- WORK TO BE COMPLETED -
Work out how many lines of the data below hold the string "activation". Answer with that number alone.

Stored items from a collection
.....
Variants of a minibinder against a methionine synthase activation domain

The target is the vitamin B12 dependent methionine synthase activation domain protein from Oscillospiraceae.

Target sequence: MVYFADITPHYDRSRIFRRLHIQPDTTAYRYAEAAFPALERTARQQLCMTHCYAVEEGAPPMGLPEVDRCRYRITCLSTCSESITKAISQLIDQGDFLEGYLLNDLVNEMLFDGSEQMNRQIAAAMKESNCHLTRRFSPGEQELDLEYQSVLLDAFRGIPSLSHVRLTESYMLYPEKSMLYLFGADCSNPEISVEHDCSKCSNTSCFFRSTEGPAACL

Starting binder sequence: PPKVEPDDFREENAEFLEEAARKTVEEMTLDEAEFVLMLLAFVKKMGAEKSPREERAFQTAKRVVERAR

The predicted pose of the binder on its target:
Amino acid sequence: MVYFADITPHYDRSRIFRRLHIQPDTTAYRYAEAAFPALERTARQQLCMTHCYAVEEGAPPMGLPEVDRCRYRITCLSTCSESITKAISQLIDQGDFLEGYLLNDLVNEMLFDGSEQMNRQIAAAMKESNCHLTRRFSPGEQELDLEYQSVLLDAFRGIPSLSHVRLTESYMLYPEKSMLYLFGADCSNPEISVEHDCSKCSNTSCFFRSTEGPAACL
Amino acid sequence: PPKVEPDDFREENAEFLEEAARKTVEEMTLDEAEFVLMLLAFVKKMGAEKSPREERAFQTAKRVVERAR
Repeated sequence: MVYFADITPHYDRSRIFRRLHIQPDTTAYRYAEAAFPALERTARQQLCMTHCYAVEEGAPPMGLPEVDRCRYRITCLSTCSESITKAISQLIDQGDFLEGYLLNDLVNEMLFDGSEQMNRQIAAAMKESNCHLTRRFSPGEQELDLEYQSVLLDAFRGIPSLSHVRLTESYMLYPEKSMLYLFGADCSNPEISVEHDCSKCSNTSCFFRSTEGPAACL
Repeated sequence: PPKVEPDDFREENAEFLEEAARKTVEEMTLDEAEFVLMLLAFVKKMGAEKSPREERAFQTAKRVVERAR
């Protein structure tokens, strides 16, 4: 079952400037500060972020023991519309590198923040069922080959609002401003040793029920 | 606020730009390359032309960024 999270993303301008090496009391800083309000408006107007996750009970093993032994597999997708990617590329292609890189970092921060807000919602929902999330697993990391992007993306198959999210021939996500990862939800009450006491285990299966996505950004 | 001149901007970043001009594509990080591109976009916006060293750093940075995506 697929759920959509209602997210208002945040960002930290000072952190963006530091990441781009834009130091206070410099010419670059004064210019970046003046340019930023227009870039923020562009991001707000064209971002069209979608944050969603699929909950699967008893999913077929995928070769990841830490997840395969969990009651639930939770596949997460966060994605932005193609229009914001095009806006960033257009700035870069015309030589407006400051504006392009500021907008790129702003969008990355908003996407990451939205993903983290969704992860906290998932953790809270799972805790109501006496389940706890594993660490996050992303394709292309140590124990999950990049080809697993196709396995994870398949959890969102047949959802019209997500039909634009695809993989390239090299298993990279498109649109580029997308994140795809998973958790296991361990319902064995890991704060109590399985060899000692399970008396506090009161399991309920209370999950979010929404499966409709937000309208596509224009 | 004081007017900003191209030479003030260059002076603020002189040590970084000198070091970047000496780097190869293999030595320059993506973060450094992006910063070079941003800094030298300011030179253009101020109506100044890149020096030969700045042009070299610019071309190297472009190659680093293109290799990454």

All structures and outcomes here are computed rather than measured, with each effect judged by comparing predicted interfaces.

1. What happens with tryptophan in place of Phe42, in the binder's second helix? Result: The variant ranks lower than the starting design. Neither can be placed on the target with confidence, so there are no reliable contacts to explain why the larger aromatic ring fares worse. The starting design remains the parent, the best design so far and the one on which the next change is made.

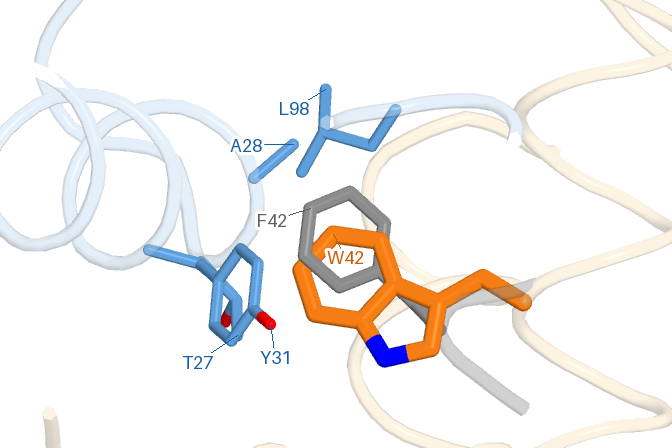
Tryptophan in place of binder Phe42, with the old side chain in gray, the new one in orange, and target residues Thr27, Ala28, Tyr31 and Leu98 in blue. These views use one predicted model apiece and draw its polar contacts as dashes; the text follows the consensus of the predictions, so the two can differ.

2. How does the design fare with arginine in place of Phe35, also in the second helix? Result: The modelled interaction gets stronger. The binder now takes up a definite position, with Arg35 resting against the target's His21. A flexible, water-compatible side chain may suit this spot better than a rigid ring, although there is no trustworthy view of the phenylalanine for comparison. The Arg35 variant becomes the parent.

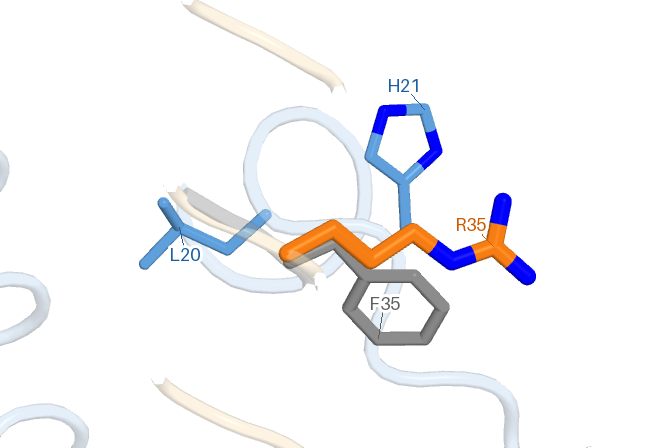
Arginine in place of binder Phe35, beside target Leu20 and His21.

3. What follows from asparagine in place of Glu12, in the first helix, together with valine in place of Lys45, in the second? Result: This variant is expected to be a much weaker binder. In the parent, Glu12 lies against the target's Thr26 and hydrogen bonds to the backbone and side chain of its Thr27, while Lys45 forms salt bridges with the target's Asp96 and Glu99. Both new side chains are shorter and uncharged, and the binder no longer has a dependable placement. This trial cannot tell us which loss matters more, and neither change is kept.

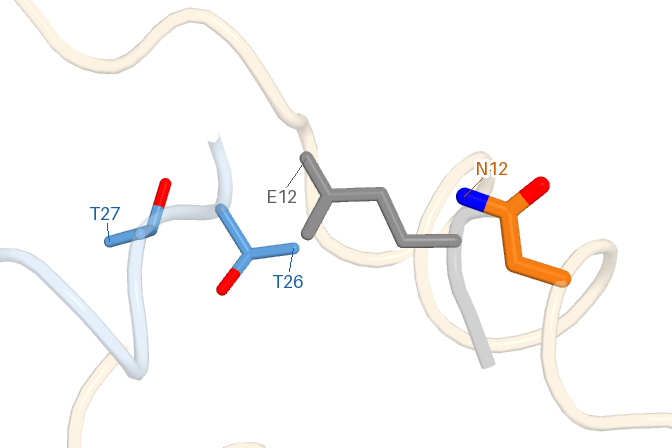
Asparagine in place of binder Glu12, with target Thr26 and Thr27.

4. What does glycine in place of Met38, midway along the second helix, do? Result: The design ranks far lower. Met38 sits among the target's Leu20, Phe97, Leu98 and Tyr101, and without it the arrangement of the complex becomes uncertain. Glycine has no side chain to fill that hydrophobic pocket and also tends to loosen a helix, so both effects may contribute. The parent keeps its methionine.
.....
- SOLUTION BELOW -
2